- Film poster
- Directed by: Maxx Caicedo Nelson G. Navarrete
- Produced by: Shawna Brakefield-Haase Marcus Cheek Maxx Caicedo Nelson G. Navarrete
- Cinematography: David Mosquera
- Music by: Elik Alvarez
- Production companies: Priority Pictures The Brakefield Company Vitamin Productions
- Distributed by: HBO Max
- Release date: 2020;
- Running time: 110 minutes
- Countries: Venezuela United States

= A la calle =

2020 documentary film

A la calle (lit. 'To The Streets) is a 2020 documentary film directed by Maxx Caicedo and Nelson G. Navarrete. The film focuses on the crisis in Venezuela, the 2017 Venezuelan protests and the Venezuelan presidential crisis.

== Synopsis ==
The documentary revolves about the efforts by Venezuelans to reestablish democracy in Venezuela from Nicolás Maduro, whose policies plunged the country into economic crisis and caused large nationwide demonstrations. The film also features opposition leader Leopoldo López, sentenced to 14 years in prison under charged for “inciting violence” after encouraging people to protest, and the rise to power of Juan Guaidó, president of the National Assembly of Venezuela. The film interviews Federica Ávila, a female medical student who supports her community where she can, and a man that must emigrate to support his family, as well as people who support President Hugo Chávez and Maduro.

== Reception ==

The documentary was nominated for the 2021 Greg Gund Memorial Standing Up Award of the Cleveland International Film Festival and was the winner of the 2021 Beyond the Screen Competition category of the DocAviv Film Festival. The documentary has also been screened at DOC NYC, Human Rights Watch Film Festival Toronto, Human Rights Watch Film Festival Amsterdam, Human Rights Watch Film Festival London, and the Miami Film Festival.
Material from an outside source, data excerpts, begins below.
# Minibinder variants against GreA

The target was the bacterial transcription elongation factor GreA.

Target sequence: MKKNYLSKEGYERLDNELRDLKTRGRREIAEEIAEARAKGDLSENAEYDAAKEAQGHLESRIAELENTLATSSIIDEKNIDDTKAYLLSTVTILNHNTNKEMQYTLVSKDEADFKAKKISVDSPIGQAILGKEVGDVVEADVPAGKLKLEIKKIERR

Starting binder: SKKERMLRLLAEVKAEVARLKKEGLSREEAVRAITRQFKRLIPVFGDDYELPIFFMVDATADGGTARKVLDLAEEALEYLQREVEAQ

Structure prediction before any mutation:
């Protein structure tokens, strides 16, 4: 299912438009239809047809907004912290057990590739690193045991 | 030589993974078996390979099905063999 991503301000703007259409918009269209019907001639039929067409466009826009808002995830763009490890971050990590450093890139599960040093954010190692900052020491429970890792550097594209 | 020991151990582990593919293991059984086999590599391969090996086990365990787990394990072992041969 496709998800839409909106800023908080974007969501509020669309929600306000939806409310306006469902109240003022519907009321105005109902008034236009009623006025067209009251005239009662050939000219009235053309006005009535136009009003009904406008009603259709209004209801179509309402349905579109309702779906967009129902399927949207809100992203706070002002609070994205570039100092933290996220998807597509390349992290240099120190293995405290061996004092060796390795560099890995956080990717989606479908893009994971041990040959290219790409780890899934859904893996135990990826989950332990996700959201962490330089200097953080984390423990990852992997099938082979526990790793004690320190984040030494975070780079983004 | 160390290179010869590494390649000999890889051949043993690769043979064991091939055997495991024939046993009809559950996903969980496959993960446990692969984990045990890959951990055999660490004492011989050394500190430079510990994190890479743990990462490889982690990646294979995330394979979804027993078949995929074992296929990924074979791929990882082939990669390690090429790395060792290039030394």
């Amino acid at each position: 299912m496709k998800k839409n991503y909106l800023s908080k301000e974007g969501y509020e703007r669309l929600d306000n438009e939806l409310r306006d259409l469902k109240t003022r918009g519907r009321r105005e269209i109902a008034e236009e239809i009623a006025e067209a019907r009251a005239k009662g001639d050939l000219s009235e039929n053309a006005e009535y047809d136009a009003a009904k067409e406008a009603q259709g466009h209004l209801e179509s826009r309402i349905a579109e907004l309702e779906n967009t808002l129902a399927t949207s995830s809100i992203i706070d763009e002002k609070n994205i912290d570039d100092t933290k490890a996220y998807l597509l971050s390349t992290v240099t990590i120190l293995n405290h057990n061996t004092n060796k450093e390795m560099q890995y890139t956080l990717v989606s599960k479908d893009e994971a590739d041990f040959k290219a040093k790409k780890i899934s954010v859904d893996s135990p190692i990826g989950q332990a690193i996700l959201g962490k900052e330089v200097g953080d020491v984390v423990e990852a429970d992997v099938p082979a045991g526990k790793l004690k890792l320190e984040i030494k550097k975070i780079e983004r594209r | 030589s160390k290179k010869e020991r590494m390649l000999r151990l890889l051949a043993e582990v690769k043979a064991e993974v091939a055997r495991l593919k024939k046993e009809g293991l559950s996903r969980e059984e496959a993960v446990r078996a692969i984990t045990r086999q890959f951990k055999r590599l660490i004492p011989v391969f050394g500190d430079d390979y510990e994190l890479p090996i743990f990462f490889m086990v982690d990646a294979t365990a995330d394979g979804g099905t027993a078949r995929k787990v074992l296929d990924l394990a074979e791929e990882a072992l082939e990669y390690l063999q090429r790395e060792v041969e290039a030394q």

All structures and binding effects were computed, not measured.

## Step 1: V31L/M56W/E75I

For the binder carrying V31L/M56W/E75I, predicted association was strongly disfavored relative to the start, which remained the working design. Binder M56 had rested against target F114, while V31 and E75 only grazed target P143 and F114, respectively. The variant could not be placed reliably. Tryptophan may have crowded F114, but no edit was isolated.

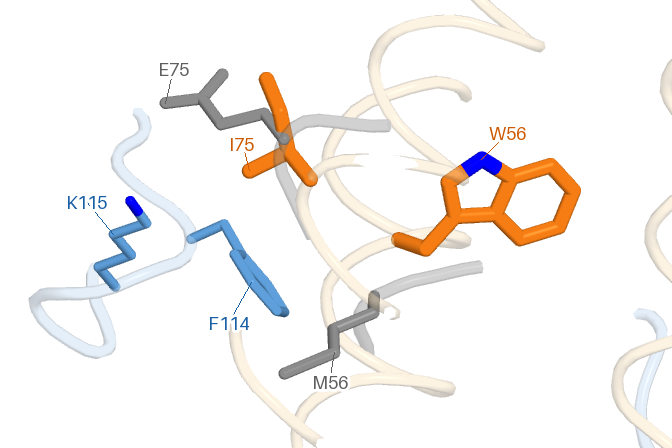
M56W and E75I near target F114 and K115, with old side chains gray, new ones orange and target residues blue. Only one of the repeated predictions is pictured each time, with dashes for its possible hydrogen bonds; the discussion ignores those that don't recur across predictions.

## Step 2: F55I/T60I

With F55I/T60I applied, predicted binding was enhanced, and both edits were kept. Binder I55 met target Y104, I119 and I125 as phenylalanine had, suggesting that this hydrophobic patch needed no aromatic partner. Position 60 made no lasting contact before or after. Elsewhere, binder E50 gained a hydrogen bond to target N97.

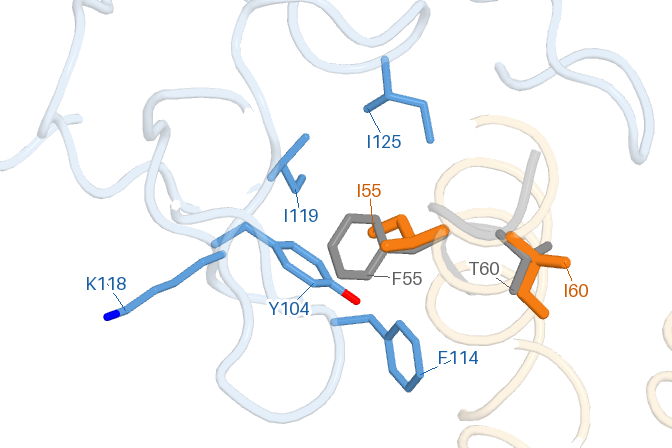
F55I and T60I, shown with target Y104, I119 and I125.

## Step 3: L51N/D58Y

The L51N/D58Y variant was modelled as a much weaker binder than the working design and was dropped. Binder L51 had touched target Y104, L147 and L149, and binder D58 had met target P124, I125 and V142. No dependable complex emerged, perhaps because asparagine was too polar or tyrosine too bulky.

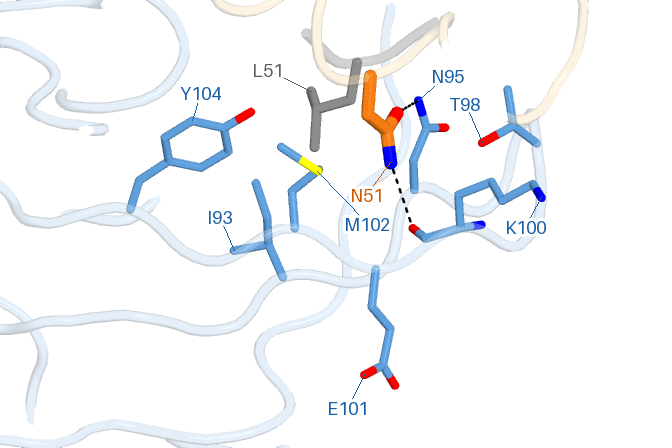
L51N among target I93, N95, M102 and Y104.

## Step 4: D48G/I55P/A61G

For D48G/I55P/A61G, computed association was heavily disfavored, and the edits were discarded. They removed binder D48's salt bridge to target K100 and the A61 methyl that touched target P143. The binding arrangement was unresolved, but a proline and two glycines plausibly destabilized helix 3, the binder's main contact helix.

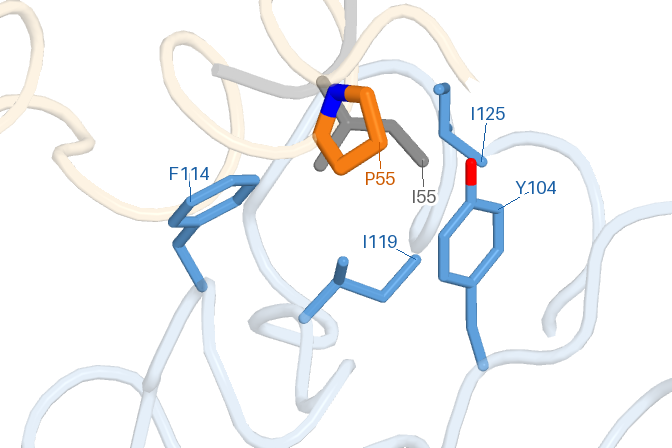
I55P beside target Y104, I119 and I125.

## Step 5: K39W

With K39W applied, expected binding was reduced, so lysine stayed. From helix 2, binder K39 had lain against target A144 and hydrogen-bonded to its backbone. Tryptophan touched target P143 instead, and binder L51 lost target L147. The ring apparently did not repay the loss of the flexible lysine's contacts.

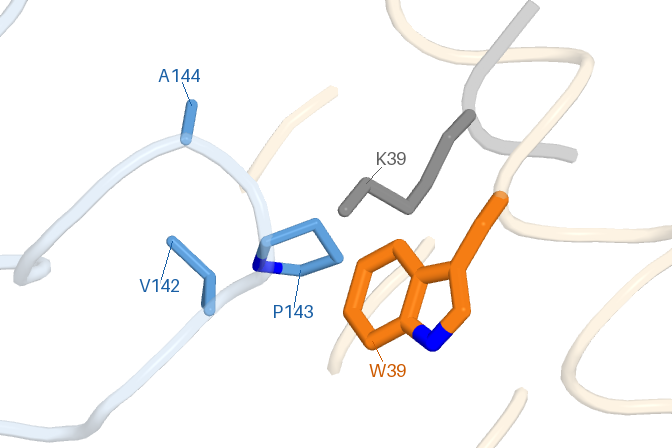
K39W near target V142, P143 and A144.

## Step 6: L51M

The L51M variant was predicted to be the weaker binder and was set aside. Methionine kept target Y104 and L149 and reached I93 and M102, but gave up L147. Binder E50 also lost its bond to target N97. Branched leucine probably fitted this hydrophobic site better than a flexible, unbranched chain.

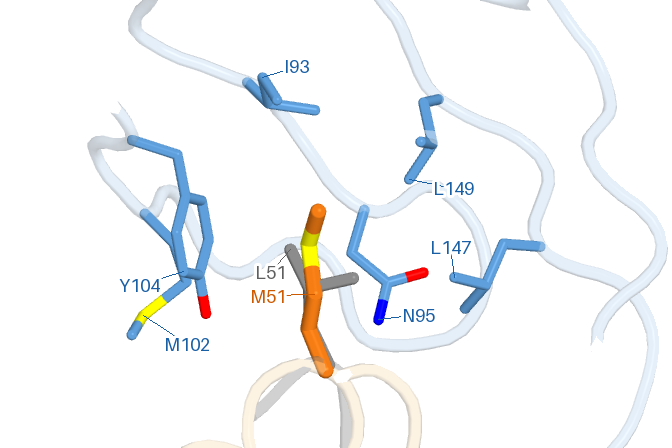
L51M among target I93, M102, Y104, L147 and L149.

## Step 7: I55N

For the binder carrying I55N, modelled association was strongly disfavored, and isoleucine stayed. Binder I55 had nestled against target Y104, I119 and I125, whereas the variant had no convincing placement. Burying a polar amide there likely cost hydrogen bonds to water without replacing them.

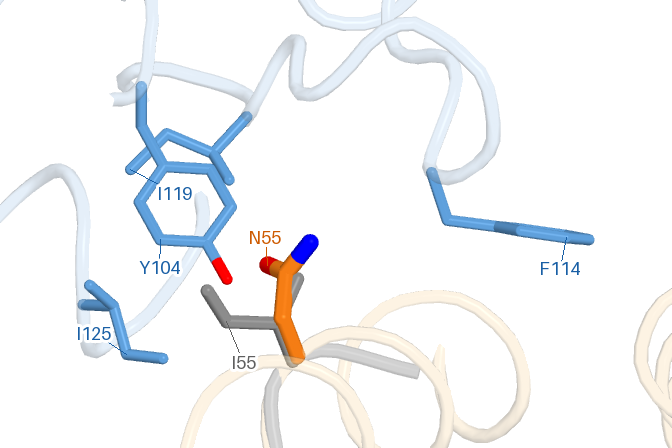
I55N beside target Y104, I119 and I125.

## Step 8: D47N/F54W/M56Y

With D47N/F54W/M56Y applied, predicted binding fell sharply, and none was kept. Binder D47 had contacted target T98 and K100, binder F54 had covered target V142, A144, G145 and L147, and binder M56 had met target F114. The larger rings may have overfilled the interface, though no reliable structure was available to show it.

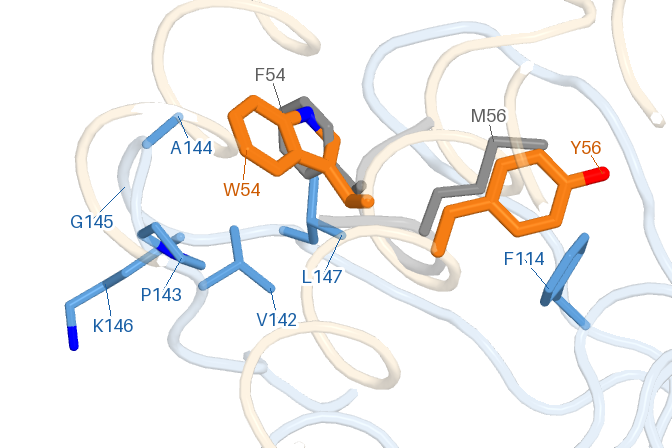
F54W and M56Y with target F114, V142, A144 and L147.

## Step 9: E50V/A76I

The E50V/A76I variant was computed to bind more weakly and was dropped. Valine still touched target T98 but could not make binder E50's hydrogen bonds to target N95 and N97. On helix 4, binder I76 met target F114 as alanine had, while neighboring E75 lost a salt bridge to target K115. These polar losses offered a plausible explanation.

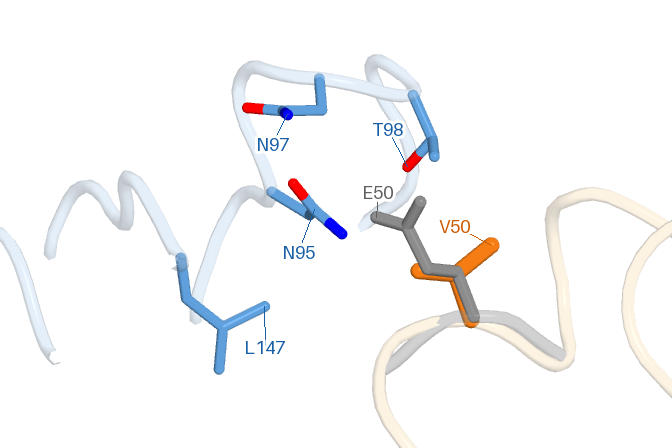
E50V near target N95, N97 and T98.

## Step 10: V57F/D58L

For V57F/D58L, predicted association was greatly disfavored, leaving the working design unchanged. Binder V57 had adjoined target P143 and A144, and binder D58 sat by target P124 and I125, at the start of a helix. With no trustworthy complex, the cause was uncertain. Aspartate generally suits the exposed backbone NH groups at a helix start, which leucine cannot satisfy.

in a review of The New York Times, Nicolas Rapold describes the film as "granular portrait of struggle and survival", stating that "the grave damage done by Venezuela’s dictatorship becomes abundantly clear in the documentary". Critic Rob Aldam states in Backseat Mafia that "Using a network of undercover reporters and spending three years interviewing key opposition figures, A la calle documents a nation desperate for change", and that it "highlights the desire and determination of the ordinary people to take their country back." Amber Wilkinson reviewed in Eye For Film that "A little less protest footage and a little more cohesion in terms of the interview presentation would help the film's structure enormously as the dipping in and out of various stories means the timeline becomes tricky to follow in places", but that nevertheless "film brings home the panoply of problems facing Venezuela, while making no bones about the further detrimental impact Maduro is having on the situation". Pat Mullen concludes at POV Magazine that "A La Calle is yet another portrait of a nation teetering precariously upon the edge of democracy".